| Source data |
● ● ● ●

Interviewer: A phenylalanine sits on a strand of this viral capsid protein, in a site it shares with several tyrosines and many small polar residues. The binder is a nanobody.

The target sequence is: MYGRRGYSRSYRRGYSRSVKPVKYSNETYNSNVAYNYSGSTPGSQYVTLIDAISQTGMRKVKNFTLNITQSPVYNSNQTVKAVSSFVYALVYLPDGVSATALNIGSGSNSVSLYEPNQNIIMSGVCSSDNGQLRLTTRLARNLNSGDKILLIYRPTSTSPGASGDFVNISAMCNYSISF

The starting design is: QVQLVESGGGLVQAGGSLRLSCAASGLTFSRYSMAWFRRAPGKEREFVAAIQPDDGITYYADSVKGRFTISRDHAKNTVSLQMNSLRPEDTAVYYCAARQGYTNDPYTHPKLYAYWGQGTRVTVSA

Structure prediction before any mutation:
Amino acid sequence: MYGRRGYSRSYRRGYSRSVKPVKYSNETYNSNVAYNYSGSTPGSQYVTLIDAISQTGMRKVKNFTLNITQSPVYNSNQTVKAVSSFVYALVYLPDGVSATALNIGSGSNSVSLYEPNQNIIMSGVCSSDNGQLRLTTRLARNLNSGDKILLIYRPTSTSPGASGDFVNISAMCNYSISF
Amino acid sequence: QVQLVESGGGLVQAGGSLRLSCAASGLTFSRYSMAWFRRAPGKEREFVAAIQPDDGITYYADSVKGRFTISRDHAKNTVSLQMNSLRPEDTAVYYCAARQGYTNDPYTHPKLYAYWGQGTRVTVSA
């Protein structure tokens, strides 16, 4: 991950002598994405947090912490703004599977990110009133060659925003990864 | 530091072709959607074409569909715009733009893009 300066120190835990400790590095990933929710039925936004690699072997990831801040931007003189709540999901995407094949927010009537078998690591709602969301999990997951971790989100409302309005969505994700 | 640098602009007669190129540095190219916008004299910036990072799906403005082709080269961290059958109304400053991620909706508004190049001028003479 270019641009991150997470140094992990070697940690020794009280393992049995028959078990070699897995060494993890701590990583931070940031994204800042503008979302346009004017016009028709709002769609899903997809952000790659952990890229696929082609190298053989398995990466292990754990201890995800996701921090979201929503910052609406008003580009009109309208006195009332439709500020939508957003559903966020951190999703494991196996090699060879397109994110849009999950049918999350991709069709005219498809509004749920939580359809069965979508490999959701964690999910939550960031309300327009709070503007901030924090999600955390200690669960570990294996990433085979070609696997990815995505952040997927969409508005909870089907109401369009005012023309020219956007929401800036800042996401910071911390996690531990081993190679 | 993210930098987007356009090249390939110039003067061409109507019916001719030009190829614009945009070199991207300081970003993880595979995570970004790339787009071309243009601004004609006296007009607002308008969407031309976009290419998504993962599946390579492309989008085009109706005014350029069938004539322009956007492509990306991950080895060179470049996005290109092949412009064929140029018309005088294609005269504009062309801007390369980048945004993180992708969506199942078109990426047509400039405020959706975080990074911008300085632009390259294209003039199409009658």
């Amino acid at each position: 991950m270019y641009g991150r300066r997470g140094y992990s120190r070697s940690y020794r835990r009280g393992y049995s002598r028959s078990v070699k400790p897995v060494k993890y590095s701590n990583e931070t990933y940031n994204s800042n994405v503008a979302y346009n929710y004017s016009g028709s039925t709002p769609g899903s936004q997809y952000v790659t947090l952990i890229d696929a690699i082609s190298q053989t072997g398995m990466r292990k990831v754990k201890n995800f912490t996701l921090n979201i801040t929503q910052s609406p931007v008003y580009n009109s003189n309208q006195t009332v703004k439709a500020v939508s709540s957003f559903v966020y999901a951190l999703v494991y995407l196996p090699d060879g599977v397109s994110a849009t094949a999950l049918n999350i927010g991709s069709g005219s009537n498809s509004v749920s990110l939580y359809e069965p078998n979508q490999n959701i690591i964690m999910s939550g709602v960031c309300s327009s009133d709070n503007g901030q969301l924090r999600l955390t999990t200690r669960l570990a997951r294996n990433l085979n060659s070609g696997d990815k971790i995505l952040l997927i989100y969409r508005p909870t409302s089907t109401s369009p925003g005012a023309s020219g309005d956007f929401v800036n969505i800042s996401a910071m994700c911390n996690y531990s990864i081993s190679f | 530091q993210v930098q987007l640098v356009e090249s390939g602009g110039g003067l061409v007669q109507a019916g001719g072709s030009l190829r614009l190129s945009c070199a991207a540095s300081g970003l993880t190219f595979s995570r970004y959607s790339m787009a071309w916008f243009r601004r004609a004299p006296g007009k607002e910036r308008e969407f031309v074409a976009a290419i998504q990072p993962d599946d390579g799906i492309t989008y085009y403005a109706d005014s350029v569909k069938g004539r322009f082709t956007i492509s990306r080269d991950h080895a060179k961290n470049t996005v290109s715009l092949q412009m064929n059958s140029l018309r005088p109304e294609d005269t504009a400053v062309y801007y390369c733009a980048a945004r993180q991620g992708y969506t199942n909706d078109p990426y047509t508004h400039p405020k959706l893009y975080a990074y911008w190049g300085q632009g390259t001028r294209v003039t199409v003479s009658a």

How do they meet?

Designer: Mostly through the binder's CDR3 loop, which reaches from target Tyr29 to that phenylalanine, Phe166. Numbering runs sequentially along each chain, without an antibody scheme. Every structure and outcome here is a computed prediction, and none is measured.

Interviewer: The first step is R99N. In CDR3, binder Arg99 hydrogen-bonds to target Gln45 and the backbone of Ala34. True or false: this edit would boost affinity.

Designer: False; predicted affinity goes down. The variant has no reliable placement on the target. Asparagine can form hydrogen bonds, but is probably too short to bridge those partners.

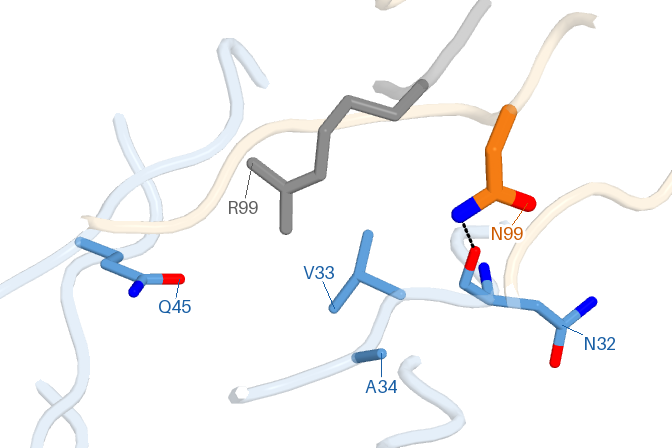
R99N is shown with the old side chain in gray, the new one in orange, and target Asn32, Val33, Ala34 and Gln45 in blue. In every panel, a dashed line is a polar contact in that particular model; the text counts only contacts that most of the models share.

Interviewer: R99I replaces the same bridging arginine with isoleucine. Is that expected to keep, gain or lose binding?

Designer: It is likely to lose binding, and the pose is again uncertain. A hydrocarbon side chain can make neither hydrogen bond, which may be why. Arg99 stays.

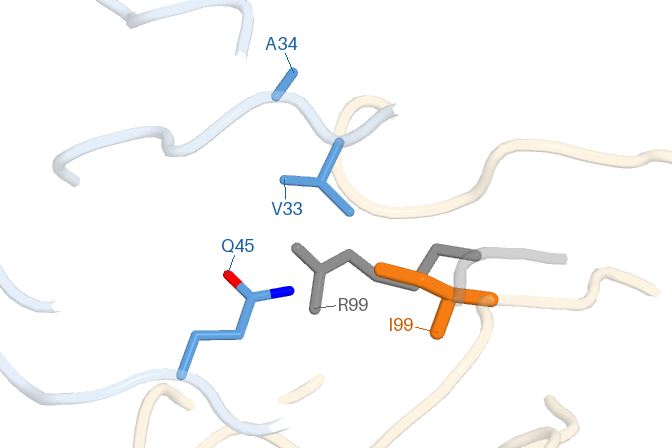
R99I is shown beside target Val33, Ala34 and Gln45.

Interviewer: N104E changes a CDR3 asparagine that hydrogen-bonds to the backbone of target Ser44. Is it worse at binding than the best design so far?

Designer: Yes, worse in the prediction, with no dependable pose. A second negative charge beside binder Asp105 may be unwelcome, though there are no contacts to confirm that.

● ● ● ●

What is needed is a verbatim copy of every entry, with the pictures omitted.

| The completed task |
Interviewer: A phenylalanine sits on a strand of this viral capsid protein, in a site it shares with several tyrosines and many small polar residues. The binder is a nanobody.

The target sequence is: MYGRRGYSRSYRRGYSRSVKPVKYSNETYNSNVAYNYSGSTPGSQYVTLIDAISQTGMRKVKNFTLNITQSPVYNSNQTVKAVSSFVYALVYLPDGVSATALNIGSGSNSVSLYEPNQNIIMSGVCSSDNGQLRLTTRLARNLNSGDKILLIYRPTSTSPGASGDFVNISAMCNYSISF

The starting design is: QVQLVESGGGLVQAGGSLRLSCAASGLTFSRYSMAWFRRAPGKEREFVAAIQPDDGITYYADSVKGRFTISRDHAKNTVSLQMNSLRPEDTAVYYCAARQGYTNDPYTHPKLYAYWGQGTRVTVSA

Structure prediction before any mutation:
Amino acid sequence: MYGRRGYSRSYRRGYSRSVKPVKYSNETYNSNVAYNYSGSTPGSQYVTLIDAISQTGMRKVKNFTLNITQSPVYNSNQTVKAVSSFVYALVYLPDGVSATALNIGSGSNSVSLYEPNQNIIMSGVCSSDNGQLRLTTRLARNLNSGDKILLIYRPTSTSPGASGDFVNISAMCNYSISF
Amino acid sequence: QVQLVESGGGLVQAGGSLRLSCAASGLTFSRYSMAWFRRAPGKEREFVAAIQPDDGITYYADSVKGRFTISRDHAKNTVSLQMNSLRPEDTAVYYCAARQGYTNDPYTHPKLYAYWGQGTRVTVSA
């Protein structure tokens, strides 16, 4: 991950002598994405947090912490703004599977990110009133060659925003990864 | 530091072709959607074409569909715009733009893009 300066120190835990400790590095990933929710039925936004690699072997990831801040931007003189709540999901995407094949927010009537078998690591709602969301999990997951971790989100409302309005969505994700 | 640098602009007669190129540095190219916008004299910036990072799906403005082709080269961290059958109304400053991620909706508004190049001028003479 270019641009991150997470140094992990070697940690020794009280393992049995028959078990070699897995060494993890701590990583931070940031994204800042503008979302346009004017016009028709709002769609899903997809952000790659952990890229696929082609190298053989398995990466292990754990201890995800996701921090979201929503910052609406008003580009009109309208006195009332439709500020939508957003559903966020951190999703494991196996090699060879397109994110849009999950049918999350991709069709005219498809509004749920939580359809069965979508490999959701964690999910939550960031309300327009709070503007901030924090999600955390200690669960570990294996990433085979070609696997990815995505952040997927969409508005909870089907109401369009005012023309020219956007929401800036800042996401910071911390996690531990081993190679 | 993210930098987007356009090249390939110039003067061409109507019916001719030009190829614009945009070199991207300081970003993880595979995570970004790339787009071309243009601004004609006296007009607002308008969407031309976009290419998504993962599946390579492309989008085009109706005014350029069938004539322009956007492509990306991950080895060179470049996005290109092949412009064929140029018309005088294609005269504009062309801007390369980048945004993180992708969506199942078109990426047509400039405020959706975080990074911008300085632009390259294209003039199409009658």
């Amino acid at each position: 991950m270019y641009g991150r300066r997470g140094y992990s120190r070697s940690y020794r835990r009280g393992y049995s002598r028959s078990v070699k400790p897995v060494k993890y590095s701590n990583e931070t990933y940031n994204s800042n994405v503008a979302y346009n929710y004017s016009g028709s039925t709002p769609g899903s936004q997809y952000v790659t947090l952990i890229d696929a690699i082609s190298q053989t072997g398995m990466r292990k990831v754990k201890n995800f912490t996701l921090n979201i801040t929503q910052s609406p931007v008003y580009n009109s003189n309208q006195t009332v703004k439709a500020v939508s709540s957003f559903v966020y999901a951190l999703v494991y995407l196996p090699d060879g599977v397109s994110a849009t094949a999950l049918n999350i927010g991709s069709g005219s009537n498809s509004v749920s990110l939580y359809e069965p078998n979508q490999n959701i690591i964690m999910s939550g709602v960031c309300s327009s009133d709070n503007g901030q969301l924090r999600l955390t999990t200690r669960l570990a997951r294996n990433l085979n060659s070609g696997d990815k971790i995505l952040l997927i989100y969409r508005p909870t409302s089907t109401s369009p925003g005012a023309s020219g309005d956007f929401v800036n969505i800042s996401a910071m994700c911390n996690y531990s990864i081993s190679f | 530091q993210v930098q987007l640098v356009e090249s390939g602009g110039g003067l061409v007669q109507a019916g001719g072709s030009l190829r614009l190129s945009c070199a991207a540095s300081g970003l993880t190219f595979s995570r970004y959607s790339m787009a071309w916008f243009r601004r004609a004299p006296g007009k607002e910036r308008e969407f031309v074409a976009a290419i998504q990072p993962d599946d390579g799906i492309t989008y085009y403005a109706d005014s350029v569909k069938g004539r322009f082709t956007i492509s990306r080269d991950h080895a060179k961290n470049t996005v290109s715009l092949q412009m064929n059958s140029l018309r005088p109304e294609d005269t504009a400053v062309y801007y390369c733009a980048a945004r993180q991620g992708y969506t199942n909706d078109p990426y047509t508004h400039p405020k959706l893009y975080a990074y911008w190049g300085q632009g390259t001028r294209v003039t199409v003479s009658a």

How do they meet?

Designer: Mostly through the binder's CDR3 loop, which reaches from target Tyr29 to that phenylalanine, Phe166. Numbering runs sequentially along each chain, without an antibody scheme. Every structure and outcome here is a computed prediction, and none is measured.

Interviewer: The first step is R99N. In CDR3, binder Arg99 hydrogen-bonds to target Gln45 and the backbone of Ala34. True or false: this edit would boost affinity.

Designer: False; predicted affinity goes down. The variant has no reliable placement on the target. Asparagine can form hydrogen bonds, but is probably too short to bridge those partners.

R99N is shown with the old side chain in gray, the new one in orange, and target Asn32, Val33, Ala34 and Gln45 in blue. In every panel, a dashed line is a polar contact in that particular model; the text counts only contacts that most of the models share.

Interviewer: R99I replaces the same bridging arginine with isoleucine. Is that expected to keep, gain or lose binding?

Designer: It is likely to lose binding, and the pose is again uncertain. A hydrocarbon side chain can make neither hydrogen bond, which may be why. Arg99 stays.

R99I is shown beside target Val33, Ala34 and Gln45.

Interviewer: N104E changes a CDR3 asparagine that hydrogen-bonds to the backbone of target Ser44. Is it worse at binding than the best design so far?

Designer: Yes, worse in the prediction, with no dependable pose. A second negative charge beside binder Asp105 may be unwelcome, though there are no contacts to confirm that.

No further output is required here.